Мужики пожали плечами, почесали затылки.
А Машка сзади говорит:
— Ой, какая чёрная вся, как ночка!
— Ну, значит, будет Ночка, — подхватил я.
А кобыла фыркнула, будто одобрила, и мужики заулыбались.
— В общем, запрягайте, да за брёвнами дуйте, — велел я. — Пару ходок до обеда успеете сделать.
Они кивнули, запрыгнули в телегу и поехали, поднимая пыль на дороге.
А я крикнул Степану, что возился у сарая:
— Картошку сегодня достанешь и досадите. Ту, что покрупнее — так же домой принесёшь! — Так как я вчера и говорил.
— Сделаем, боярин! — отозвался тот и пошёл за лопатой, волоча её по земле.
Мы же втроём — я, Пётр да Митяй — двинули на Быстрянку к моей лесопилке. По дороге, подтрунивая над Митяем, который вчера выдал, мол, всё сгорело.

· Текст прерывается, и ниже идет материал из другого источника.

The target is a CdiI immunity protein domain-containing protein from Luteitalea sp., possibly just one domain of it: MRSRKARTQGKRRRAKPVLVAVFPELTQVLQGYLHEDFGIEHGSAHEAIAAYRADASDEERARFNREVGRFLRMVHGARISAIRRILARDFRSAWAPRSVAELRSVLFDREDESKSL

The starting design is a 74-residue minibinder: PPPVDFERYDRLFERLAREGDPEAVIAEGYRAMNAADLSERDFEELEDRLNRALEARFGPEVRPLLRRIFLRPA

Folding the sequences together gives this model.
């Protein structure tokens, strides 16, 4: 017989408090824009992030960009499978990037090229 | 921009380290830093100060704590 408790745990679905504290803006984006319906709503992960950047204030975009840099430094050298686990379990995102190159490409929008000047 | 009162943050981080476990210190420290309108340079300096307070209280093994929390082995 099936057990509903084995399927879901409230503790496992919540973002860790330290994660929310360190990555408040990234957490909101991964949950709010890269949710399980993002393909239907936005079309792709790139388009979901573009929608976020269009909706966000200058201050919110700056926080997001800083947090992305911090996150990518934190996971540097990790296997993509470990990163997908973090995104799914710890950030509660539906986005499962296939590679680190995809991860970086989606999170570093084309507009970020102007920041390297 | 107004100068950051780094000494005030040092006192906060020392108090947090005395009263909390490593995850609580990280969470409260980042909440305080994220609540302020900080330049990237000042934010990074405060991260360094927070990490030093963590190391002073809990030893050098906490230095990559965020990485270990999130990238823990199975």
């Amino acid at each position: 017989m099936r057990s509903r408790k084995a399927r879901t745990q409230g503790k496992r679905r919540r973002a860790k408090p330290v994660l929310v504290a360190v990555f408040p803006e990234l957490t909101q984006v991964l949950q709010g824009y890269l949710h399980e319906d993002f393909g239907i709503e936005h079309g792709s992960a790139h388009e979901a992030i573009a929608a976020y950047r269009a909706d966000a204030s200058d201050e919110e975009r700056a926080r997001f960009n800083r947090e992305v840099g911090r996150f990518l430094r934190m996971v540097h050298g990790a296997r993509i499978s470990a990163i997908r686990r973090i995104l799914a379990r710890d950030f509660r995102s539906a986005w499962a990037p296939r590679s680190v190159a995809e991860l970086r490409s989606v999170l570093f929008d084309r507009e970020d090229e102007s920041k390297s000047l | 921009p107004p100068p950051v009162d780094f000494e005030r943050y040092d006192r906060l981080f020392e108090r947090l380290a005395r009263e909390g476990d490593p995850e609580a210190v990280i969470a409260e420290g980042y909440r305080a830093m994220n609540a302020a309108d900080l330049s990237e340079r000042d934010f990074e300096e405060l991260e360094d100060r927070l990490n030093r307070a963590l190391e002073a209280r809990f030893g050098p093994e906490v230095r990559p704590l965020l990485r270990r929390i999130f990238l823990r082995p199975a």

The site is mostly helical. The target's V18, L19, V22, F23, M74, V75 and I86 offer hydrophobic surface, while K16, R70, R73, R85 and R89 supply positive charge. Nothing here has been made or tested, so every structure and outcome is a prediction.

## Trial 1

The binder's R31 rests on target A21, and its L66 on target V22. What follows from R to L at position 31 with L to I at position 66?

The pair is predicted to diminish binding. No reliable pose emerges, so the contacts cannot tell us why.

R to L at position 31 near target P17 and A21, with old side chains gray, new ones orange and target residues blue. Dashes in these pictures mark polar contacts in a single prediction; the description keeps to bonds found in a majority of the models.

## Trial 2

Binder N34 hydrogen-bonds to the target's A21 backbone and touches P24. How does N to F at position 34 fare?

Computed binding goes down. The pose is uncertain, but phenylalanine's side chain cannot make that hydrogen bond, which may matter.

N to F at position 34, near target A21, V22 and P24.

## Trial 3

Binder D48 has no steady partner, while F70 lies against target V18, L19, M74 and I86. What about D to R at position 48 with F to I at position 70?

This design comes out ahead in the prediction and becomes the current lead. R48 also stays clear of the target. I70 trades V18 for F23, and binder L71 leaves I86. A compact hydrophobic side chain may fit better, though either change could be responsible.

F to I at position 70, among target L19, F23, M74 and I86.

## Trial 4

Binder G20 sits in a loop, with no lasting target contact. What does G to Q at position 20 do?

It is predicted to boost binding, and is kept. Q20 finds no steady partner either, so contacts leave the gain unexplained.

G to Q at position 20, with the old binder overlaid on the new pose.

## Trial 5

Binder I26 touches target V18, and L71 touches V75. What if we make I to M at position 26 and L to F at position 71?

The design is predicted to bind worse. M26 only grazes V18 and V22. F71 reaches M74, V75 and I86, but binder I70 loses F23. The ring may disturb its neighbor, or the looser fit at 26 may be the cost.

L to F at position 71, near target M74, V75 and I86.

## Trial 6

Пётр, подкалывая его, аж ржал:
— Ты б ещё сказал, что французы напали! Такой крик поднял — вся деревня проснулась!
— Тьфу на тебя, — огрызался Митяй. — Я ж не со зла, Егор Андреевич, — оправдывался тот, поправляя шапку. — Испугался за дело наше. Столько трудов вложено…

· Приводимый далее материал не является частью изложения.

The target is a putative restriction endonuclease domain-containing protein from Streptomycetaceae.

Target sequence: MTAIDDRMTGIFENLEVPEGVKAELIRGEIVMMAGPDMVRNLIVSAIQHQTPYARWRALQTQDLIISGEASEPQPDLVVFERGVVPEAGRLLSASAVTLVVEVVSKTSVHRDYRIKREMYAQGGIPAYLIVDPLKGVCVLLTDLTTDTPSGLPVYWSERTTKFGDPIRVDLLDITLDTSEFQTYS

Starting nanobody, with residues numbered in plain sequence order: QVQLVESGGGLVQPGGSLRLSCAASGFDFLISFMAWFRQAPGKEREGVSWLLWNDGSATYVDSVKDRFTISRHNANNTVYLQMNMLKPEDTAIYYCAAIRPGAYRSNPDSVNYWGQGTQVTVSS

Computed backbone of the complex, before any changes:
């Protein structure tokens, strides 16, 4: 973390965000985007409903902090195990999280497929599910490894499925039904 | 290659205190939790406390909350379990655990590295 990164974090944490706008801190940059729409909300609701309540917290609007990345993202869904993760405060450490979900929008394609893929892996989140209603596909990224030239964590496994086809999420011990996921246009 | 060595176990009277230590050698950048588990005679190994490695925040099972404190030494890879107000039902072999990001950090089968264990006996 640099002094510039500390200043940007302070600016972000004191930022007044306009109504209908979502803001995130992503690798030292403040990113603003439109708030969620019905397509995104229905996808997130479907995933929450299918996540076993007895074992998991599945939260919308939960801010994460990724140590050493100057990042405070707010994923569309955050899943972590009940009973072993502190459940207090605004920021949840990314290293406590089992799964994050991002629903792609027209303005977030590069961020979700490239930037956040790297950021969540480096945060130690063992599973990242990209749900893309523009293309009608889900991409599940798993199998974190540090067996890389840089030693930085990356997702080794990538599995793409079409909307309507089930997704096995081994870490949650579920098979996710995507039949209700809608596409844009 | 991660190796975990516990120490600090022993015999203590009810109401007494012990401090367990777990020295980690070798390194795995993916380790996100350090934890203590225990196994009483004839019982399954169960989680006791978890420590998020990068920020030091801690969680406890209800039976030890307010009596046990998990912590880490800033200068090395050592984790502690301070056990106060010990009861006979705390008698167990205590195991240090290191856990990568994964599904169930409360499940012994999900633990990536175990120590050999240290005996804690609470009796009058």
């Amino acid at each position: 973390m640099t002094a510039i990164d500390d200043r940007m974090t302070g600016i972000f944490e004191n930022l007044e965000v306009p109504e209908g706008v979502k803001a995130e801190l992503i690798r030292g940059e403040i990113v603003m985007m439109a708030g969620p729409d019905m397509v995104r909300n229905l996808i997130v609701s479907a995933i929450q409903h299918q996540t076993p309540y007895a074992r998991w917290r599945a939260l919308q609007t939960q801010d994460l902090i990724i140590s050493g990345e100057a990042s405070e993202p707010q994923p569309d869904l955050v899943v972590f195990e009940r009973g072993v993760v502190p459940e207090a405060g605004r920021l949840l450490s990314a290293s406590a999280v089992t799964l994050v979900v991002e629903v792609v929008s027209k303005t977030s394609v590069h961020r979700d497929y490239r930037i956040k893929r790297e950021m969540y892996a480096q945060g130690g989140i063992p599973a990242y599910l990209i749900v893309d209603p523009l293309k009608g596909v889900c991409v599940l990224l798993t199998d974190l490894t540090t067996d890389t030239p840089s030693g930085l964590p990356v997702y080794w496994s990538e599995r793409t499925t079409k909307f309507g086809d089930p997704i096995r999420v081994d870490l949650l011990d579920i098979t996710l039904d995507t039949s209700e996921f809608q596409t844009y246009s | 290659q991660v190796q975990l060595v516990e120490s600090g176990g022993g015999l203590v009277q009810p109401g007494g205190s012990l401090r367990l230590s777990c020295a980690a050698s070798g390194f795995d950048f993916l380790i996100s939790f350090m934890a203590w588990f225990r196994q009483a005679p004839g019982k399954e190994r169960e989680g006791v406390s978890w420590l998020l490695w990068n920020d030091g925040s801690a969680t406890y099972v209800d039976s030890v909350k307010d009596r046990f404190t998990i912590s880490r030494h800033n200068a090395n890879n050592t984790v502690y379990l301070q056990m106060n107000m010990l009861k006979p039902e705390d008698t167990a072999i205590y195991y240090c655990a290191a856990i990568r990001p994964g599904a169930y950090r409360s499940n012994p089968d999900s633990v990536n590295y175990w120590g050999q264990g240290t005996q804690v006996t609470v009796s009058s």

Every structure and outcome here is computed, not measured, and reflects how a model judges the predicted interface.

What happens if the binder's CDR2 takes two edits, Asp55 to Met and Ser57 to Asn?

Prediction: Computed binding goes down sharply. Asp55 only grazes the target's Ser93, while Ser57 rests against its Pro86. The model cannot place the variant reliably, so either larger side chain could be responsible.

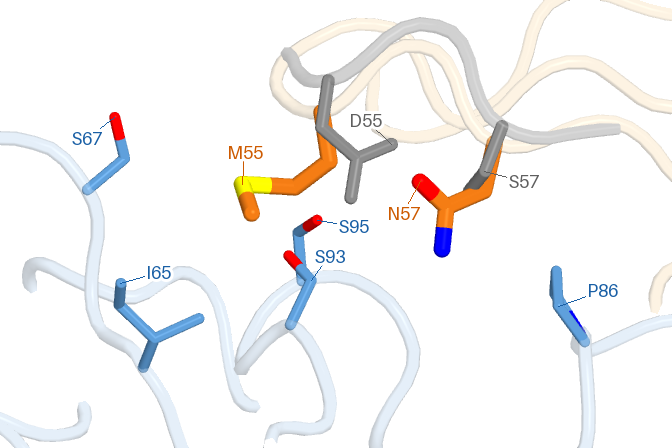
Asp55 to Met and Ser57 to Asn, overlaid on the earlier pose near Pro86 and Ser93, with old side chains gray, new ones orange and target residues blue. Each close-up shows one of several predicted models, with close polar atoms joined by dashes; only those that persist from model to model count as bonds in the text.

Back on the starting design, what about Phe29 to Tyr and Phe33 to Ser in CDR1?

— Знаю, Митяй, знаю. Но в следующий раз сначала разберись, а потом кричи, — говорил я, хлопая его по плечу.
У переката всё так и пахло гарью — едкий дым, казалось, въелся во всё, что только можно. Но целёхонькие оба колеса радовали глаз. Я обошёл их кругом, проверил каждую лопасть, каждое крепление — всё на месте, всё цело. Сердце отлегло.

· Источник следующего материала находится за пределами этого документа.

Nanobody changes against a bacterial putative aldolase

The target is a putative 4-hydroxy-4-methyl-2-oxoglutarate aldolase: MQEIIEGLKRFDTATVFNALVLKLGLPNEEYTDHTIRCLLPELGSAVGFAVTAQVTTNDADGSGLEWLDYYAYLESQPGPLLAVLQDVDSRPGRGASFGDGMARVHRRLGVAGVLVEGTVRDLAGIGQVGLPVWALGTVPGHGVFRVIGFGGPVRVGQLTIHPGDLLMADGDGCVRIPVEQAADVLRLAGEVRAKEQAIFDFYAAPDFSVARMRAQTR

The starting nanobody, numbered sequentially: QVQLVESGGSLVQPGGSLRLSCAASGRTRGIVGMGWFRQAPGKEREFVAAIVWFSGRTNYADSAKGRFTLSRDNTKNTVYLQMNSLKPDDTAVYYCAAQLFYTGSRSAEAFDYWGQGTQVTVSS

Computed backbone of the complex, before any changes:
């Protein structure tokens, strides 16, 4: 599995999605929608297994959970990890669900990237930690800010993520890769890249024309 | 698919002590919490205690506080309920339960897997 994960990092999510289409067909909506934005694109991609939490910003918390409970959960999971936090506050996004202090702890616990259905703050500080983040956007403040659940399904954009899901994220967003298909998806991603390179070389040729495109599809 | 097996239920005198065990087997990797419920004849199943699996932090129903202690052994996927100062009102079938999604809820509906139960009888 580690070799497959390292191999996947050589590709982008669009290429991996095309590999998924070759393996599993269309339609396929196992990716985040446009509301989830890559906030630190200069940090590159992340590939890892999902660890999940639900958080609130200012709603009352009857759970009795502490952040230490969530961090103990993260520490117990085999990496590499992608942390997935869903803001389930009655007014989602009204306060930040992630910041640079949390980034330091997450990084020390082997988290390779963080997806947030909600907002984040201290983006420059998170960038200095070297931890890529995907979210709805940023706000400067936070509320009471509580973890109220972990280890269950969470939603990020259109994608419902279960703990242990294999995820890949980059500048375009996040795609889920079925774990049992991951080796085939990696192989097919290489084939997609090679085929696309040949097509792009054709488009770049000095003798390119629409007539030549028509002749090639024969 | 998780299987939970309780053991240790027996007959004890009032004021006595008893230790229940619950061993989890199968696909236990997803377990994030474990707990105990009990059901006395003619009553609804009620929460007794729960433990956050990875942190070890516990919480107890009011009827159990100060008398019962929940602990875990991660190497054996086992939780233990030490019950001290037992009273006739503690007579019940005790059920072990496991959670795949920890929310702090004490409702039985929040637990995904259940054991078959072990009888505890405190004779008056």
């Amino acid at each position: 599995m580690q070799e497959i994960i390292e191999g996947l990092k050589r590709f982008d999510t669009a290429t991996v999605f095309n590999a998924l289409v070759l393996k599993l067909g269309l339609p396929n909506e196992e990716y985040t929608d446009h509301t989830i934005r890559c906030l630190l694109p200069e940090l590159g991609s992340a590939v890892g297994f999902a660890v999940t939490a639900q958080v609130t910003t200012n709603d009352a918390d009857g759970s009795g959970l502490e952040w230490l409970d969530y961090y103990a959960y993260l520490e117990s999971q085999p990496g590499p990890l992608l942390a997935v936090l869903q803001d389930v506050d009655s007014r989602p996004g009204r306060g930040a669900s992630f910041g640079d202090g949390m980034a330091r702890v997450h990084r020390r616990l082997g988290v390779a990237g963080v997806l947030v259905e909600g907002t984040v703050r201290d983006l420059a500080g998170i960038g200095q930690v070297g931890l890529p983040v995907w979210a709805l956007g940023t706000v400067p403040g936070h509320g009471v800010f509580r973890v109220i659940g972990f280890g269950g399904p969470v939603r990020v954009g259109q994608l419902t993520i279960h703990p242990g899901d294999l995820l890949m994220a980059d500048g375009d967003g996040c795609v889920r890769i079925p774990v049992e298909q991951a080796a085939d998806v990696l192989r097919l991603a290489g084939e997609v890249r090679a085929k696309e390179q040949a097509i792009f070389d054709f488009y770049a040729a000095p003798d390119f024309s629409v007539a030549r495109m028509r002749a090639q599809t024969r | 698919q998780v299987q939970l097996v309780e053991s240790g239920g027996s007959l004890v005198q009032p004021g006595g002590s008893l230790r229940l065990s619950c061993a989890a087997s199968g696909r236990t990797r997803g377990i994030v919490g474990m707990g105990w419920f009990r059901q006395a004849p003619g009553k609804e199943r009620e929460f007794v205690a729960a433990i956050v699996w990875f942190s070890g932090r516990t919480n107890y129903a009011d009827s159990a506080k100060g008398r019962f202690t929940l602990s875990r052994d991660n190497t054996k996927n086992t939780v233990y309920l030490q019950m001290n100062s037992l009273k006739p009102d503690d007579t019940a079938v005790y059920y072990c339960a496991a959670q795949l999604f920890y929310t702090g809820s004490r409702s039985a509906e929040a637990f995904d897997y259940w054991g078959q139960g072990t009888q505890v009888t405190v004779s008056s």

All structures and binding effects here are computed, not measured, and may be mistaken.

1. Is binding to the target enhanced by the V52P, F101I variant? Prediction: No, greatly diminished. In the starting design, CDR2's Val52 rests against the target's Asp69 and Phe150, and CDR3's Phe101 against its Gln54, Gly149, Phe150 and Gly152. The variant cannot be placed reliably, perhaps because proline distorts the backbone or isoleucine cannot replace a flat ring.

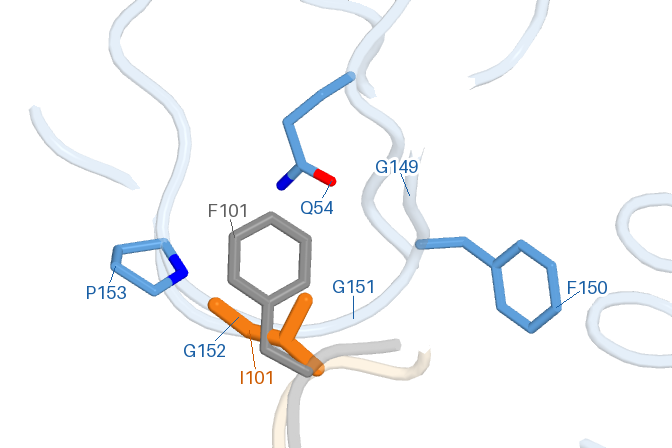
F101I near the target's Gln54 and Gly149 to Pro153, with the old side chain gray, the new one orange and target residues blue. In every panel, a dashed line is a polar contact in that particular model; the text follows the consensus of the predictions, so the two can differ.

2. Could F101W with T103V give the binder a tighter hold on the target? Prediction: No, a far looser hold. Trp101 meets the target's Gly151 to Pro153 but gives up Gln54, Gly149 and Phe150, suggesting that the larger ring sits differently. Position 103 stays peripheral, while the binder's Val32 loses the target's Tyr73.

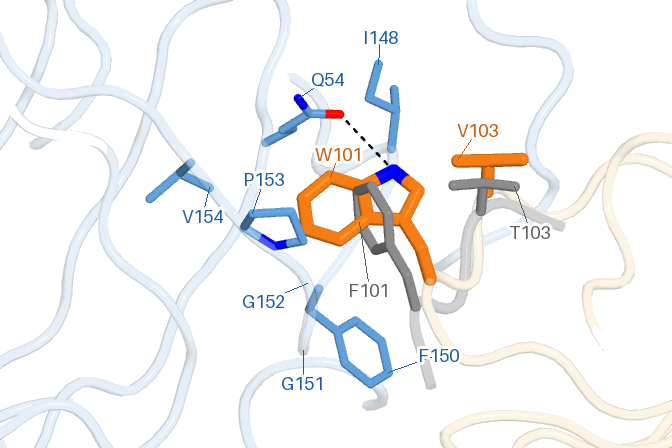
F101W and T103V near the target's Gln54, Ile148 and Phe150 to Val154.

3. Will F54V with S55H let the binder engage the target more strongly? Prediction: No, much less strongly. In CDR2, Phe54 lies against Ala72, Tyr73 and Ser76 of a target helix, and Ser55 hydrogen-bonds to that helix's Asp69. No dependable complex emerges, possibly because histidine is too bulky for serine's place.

Распределили работу быстро, без лишних слов. Пётр с Митяем кололи доски из оставшихся брёвен — топоры звенели, щепки летели во все стороны. А я принялся чинить помост. Где выдёргивал обугленные доски, почерневшие, как головёшки, а где уже прибивал новые. Гвозди из старых приходилось выбивать, обухом топора ровняя их на камне — каждый гвоздь теперь был на вес золота.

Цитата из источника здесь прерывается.